Des obligations déclaratives renforcées pour les propriétaires

Outre les critères de définition et les seuils fiscaux, la réforme impose aux propriétaires de nouvelles obligations déclaratives. Selon Le Monde, ils devront désormais préciser, dans leur déclaration de revenus, si leur logement est meublé ou non, en cochant une case dédiée. « Il est essentiel pour les contribuables de bien distinguer les deux régimes, sous peine de voir leur déclaration rejetée ou leur imposition recalculée », a expliqué un expert-comptable cité par le quotidien.
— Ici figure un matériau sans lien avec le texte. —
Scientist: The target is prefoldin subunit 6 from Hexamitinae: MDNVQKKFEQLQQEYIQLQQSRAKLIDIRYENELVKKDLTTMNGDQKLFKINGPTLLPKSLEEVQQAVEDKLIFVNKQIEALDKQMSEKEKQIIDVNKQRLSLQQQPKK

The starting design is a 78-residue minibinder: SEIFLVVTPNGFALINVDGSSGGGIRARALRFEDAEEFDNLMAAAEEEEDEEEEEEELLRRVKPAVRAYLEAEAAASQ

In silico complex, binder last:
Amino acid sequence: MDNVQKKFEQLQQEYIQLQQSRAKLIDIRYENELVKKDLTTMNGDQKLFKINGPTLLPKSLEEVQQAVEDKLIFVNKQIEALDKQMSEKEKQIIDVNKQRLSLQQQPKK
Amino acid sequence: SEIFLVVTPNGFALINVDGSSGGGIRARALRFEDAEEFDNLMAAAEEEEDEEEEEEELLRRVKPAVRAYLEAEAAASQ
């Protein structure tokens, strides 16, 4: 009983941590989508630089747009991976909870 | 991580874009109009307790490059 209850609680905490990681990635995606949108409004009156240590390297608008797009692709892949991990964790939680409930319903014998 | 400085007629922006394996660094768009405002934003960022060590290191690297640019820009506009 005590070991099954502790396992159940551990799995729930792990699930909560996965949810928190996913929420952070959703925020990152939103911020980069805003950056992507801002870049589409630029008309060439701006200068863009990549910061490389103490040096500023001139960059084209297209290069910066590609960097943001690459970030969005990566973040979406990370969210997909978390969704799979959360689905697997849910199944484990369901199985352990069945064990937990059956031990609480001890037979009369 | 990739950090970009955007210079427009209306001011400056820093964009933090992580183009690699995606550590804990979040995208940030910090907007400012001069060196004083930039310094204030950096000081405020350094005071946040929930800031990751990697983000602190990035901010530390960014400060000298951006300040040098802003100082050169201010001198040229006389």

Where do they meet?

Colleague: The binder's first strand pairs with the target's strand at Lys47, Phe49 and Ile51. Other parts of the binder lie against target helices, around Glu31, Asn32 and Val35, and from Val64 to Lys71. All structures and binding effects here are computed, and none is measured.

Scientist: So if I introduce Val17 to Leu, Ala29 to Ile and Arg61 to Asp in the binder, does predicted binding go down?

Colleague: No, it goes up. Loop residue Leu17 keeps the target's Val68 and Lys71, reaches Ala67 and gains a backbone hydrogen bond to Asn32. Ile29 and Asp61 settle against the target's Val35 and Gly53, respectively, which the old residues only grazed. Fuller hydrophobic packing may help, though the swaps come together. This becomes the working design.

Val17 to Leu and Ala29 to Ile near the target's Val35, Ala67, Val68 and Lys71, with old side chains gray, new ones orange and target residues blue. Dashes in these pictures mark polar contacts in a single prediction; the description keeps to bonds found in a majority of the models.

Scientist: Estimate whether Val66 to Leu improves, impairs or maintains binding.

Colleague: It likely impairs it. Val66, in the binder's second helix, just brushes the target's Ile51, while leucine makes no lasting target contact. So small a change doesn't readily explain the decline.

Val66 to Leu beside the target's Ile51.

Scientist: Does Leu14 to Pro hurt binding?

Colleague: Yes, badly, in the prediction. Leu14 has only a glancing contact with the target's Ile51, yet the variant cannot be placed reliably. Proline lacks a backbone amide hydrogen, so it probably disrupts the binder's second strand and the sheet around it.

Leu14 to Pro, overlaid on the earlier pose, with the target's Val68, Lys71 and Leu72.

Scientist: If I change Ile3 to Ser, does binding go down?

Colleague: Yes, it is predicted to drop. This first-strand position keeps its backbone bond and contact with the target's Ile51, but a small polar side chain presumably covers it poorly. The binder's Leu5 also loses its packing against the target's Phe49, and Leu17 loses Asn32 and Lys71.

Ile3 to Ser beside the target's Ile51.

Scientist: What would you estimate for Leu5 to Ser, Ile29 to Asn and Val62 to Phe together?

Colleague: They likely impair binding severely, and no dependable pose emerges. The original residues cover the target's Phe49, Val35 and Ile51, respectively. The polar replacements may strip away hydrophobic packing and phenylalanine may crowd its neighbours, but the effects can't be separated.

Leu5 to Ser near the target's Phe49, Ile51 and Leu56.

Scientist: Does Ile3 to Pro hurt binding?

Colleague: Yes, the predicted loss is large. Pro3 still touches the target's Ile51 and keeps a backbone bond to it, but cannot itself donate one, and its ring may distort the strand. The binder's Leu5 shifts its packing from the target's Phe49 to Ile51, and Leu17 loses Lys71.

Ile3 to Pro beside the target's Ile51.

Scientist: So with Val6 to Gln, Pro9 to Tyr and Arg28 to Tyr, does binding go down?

Par ailleurs, les propriétaires de locations meublées devront conserver pendant trois ans les justificatifs prouvant que le logement respecte les critères de meublage. Ces documents pourront être demandés par l’administration en cas de contrôle. Cette mesure vise à limiter les fraudes et à garantir une plus grande transparence dans la déclaration des revenus locatifs.

Et maintenant ?

Les nouvelles règles s’appliquent dès cette année, mais leur plein impact ne sera visible qu’à partir de la déclaration des revenus 2026, prévue en 2027. Les propriétaires concernés devraient donc se rapprocher d’un conseiller fiscal ou d’un expert-comptable pour adapter leur stratégie locative. Une circulaire de l’administration fiscale est attendue dans les prochaines semaines pour préciser certains aspects techniques de la réforme.
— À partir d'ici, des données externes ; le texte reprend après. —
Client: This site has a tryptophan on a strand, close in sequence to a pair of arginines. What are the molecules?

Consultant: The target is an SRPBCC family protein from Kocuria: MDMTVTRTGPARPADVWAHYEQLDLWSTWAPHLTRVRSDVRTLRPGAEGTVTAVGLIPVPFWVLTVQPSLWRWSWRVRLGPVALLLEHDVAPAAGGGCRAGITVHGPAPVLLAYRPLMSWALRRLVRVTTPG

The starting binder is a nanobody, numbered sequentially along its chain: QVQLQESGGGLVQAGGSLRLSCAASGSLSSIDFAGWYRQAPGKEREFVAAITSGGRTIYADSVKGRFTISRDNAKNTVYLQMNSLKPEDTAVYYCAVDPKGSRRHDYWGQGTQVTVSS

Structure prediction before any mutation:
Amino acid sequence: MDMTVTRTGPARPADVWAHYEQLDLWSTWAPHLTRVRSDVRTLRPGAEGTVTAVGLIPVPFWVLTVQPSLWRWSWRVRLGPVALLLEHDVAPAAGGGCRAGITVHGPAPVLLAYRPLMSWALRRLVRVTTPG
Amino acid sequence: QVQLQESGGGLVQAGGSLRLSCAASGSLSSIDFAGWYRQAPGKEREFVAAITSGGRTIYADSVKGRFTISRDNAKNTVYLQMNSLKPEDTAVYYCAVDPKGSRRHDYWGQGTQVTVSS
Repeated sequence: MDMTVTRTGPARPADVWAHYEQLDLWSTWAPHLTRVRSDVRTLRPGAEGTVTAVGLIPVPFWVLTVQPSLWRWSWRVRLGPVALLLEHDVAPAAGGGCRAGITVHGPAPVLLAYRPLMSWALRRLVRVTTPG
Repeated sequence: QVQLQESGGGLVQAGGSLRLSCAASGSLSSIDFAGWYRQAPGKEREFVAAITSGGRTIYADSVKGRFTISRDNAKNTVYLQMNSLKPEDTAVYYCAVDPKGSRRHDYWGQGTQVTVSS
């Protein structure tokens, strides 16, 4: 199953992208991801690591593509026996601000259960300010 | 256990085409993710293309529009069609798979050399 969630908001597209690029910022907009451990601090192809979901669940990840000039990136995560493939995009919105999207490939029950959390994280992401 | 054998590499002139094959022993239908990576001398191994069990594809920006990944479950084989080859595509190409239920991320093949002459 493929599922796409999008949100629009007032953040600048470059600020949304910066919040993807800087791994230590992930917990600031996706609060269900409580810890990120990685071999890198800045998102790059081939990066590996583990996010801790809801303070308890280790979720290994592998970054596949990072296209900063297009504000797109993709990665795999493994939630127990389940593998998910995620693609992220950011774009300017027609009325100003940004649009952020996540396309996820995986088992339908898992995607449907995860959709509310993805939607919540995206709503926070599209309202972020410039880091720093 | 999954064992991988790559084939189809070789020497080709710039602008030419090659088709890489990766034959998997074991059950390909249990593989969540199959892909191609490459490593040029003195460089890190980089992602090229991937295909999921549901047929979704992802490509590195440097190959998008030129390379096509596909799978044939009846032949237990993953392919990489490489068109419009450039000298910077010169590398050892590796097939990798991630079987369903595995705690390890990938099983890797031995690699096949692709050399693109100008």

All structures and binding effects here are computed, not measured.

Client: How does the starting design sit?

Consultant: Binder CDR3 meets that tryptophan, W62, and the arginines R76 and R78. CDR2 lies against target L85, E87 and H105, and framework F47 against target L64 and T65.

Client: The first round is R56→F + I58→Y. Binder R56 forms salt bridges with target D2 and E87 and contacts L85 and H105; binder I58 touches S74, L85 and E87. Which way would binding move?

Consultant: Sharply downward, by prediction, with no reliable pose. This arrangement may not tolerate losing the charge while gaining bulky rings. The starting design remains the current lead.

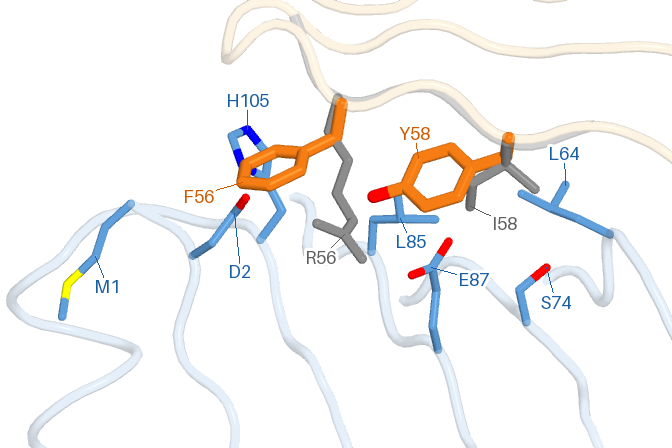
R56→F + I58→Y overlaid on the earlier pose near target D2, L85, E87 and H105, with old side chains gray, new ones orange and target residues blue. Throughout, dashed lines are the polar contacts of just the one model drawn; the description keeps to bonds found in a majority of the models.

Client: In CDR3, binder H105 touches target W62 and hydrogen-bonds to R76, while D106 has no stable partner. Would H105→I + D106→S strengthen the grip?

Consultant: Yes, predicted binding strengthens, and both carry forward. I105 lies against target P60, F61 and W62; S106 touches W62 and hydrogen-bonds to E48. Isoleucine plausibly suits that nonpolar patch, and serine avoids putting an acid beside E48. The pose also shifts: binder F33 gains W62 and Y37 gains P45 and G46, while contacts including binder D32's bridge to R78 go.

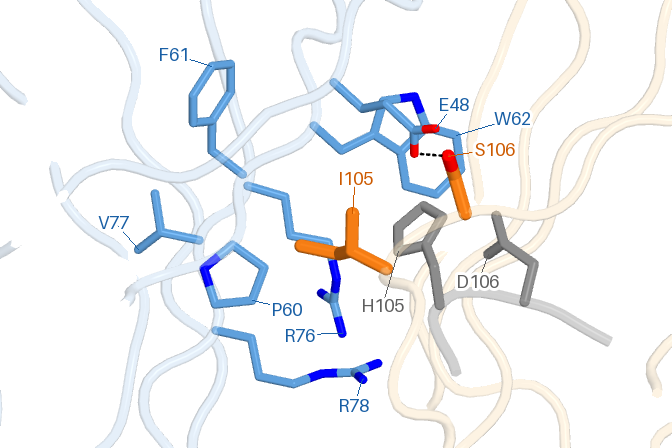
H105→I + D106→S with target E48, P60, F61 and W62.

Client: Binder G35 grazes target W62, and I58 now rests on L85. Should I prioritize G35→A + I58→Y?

Pour les locataires, peu de changements sont à prévoir, si ce n’est une possible augmentation des loyers dans les zones où le marché locatif meublé est très demandé. Les associations de consommateurs pourraient suivre de près l’évolution des prix dans les mois à venir.

En cas de fausse déclaration, l’administration fiscale peut procéder à un redressement, avec application de pénalités et d’intérêts de retard. Le montant des pénalités peut atteindre jusqu’à 40 % du montant de l’impôt éludé, selon la gravité de l’erreur.